The exact nature and full extent of General Washington’s New York problem was as clear as daylight. Anyone who looked to the harbor in midsummer of 1776 could see, as one New Yorker described, “something resembling a wood of pine trees trimmed… the whole Bay was as full of shipping as ever it could be. I… thought all London was afloat.” Admiral Richard, Lord Howe and his warships were gathering to help Sir William Howe’s army seize New York from Washington’s control. General Charles Lee, said to be brilliant, was at least perfectly sensible if not particularly helpful when he wrote to Washington about the defense of New York: “What to do with this city, I own it puzzles me. It is so encircled with deep navigable water, that whoever commands the sea must command the town.” With the harbor on Washington’s front, the Hudson River on his right flank, and the East River on his left, only ill winds or bad weather could keep the British from striking wherever and whenever they chose. It may be that in the end the defense of New York was simply not possible. Outnumbered on land and overwhelmed on the water, Washington might have prudently fallen back on Westchester or even farther north on the Hudson highlands for a chance to fight on more promising ground. But at this point in the struggle the general was unwilling to surrender the island without giving battle. To that end he divided his army into five divisions: three he posted on Manhattan’s southern tip, one on the northern end of the island at Fort Washington, and the fifth across the East River on Brooklyn Heights. Just as Dorchester Heights commanded Boston, the high ground on Long Island would be the key to the defense of New York. Throughout the summer Washington kept his men sweating away with the pick and the spade, and strong works rose up out of New York’s stony soil. Still, it was a dangerous division of his army’s strength: his lines encircled more ground than he had manpower to hold, and the Howe brothers were perfectly capable of striking at any isolated part.

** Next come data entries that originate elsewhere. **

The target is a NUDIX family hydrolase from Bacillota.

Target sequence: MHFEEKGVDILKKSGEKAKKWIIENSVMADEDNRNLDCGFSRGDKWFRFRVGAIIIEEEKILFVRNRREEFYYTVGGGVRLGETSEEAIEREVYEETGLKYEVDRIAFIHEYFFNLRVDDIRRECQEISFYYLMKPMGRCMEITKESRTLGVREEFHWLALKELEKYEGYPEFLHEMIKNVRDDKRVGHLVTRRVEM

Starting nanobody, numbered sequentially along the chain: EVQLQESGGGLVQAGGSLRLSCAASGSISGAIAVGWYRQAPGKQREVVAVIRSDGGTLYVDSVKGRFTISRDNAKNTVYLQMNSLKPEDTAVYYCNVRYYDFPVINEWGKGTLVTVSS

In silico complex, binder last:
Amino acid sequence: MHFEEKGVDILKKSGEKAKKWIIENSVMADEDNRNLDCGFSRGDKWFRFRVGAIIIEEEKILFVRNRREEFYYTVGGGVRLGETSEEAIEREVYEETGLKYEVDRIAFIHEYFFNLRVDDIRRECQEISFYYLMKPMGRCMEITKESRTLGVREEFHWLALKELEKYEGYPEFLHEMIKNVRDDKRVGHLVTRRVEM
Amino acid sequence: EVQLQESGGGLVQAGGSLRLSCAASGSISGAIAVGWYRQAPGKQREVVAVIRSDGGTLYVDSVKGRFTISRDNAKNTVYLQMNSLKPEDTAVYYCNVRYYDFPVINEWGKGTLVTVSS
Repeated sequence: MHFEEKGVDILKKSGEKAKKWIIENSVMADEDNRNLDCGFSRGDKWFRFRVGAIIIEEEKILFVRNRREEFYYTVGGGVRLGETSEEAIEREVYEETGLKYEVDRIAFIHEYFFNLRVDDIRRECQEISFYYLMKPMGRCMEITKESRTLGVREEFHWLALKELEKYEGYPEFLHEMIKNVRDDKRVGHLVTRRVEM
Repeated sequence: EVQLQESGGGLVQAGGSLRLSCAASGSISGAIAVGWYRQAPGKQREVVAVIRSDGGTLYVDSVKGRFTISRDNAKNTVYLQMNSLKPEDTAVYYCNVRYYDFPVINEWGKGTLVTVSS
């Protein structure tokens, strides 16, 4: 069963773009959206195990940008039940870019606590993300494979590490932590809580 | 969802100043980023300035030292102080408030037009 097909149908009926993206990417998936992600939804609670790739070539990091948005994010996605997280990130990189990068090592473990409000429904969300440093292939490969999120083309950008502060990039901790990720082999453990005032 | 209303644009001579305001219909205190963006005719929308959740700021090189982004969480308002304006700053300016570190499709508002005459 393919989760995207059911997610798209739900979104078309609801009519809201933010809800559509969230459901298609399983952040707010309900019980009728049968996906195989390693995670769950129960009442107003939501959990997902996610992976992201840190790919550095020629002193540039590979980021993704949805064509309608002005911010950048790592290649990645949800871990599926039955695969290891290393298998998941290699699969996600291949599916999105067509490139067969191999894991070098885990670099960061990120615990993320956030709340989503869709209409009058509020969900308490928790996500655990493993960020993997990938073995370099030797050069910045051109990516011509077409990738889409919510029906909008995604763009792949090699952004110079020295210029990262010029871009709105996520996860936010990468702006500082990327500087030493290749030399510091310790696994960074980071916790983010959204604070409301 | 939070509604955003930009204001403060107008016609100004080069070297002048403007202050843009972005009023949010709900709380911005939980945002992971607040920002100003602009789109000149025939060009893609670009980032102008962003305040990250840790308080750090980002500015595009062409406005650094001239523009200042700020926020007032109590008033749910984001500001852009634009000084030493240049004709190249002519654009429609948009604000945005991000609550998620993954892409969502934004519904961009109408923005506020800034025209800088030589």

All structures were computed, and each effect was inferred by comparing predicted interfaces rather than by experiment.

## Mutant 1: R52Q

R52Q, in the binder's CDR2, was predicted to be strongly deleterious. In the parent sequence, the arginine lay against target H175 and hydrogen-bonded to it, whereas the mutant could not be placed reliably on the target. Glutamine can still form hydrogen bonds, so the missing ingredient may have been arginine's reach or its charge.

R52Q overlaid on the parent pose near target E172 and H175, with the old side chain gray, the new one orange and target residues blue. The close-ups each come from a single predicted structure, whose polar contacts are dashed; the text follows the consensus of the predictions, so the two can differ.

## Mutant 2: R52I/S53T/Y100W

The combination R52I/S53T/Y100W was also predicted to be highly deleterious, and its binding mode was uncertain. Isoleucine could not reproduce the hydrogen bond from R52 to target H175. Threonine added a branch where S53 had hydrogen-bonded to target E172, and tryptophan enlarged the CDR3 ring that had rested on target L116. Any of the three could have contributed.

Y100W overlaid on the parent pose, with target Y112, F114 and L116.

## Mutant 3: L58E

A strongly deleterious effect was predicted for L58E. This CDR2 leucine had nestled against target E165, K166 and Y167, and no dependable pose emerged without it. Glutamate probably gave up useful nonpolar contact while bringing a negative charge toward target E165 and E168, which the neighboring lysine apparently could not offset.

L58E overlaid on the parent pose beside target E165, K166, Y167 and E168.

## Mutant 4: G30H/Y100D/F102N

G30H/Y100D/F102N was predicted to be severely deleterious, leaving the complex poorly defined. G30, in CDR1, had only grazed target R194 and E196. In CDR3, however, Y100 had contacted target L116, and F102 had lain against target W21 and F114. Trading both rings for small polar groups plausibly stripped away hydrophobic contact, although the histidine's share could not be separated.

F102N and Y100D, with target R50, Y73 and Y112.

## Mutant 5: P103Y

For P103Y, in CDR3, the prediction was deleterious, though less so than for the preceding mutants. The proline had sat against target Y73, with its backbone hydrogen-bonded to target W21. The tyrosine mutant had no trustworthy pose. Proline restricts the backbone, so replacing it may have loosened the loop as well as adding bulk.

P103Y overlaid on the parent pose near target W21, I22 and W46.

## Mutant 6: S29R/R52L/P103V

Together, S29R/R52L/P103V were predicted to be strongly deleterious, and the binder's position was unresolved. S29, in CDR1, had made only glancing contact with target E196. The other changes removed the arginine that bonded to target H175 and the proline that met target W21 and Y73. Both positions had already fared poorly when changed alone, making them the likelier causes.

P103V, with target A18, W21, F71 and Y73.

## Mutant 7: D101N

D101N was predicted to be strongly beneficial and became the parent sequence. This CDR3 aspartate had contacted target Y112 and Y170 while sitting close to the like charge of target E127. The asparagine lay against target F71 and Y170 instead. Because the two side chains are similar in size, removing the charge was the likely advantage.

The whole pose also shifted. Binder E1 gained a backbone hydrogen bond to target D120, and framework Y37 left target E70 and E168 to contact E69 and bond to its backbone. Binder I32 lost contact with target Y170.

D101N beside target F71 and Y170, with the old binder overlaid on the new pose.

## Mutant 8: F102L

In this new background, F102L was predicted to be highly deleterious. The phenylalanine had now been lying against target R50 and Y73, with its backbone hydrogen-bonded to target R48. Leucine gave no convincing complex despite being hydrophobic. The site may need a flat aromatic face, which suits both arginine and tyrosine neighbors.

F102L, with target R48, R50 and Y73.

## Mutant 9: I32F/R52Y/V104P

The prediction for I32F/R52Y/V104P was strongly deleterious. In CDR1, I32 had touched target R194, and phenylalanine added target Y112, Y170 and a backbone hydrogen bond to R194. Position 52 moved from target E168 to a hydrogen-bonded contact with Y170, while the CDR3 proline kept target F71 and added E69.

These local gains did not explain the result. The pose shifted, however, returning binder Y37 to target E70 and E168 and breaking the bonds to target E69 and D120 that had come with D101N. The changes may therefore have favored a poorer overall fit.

As Washington’s men dug deeper, the British power that opposed them grew stronger. In addition to William Howe’s command down from Halifax, Sir Henry Clinton was under sail with eight full regiments after their bruising failure to seize Charleston. Admiral Howe’s fleet likewise carried heavy reinforcement from England. Among them was a new element in the contest: the German mercenaries, 8,000 initially and some 30,000 before the war was over. Their very presence was an early sign of reluctance on the part of the British people to prosecute this war against their American cousins. When recruiting efforts on the home front came to little, King George had turned first to Catherine the Great of Russia to hire twenty thousand troops. Failing there, he found willing merchants among the three hundred German princes who had been in the business for nearly a century now. The Duke of Brunswick, for example, supplied 4,300 troops for the British cause for a little more than 11,000 pounds sterling. It was a precisely brutal business: a dead man earned the duke an additional seven pounds, four shillings, and four pence, and three wounded were reckoned as one dead. Because something like half of the German troops were pawns of the Landgrave of Hesse-Cassel, these unfortunates came to be known collectively as Hessians in America. Of the 30,000 who served in America, only 17,000 ever saw their native land again. Perhaps the luckiest were the 5,000 who deserted a cause that was never theirs in the first place. For these, being sold like cattle proved to be the first step toward freedom and dignity. It would be interesting to know how many living Americans can trace their descent to desperate soldiers who had the nerve to throw down their muskets and begin a new life in a new land.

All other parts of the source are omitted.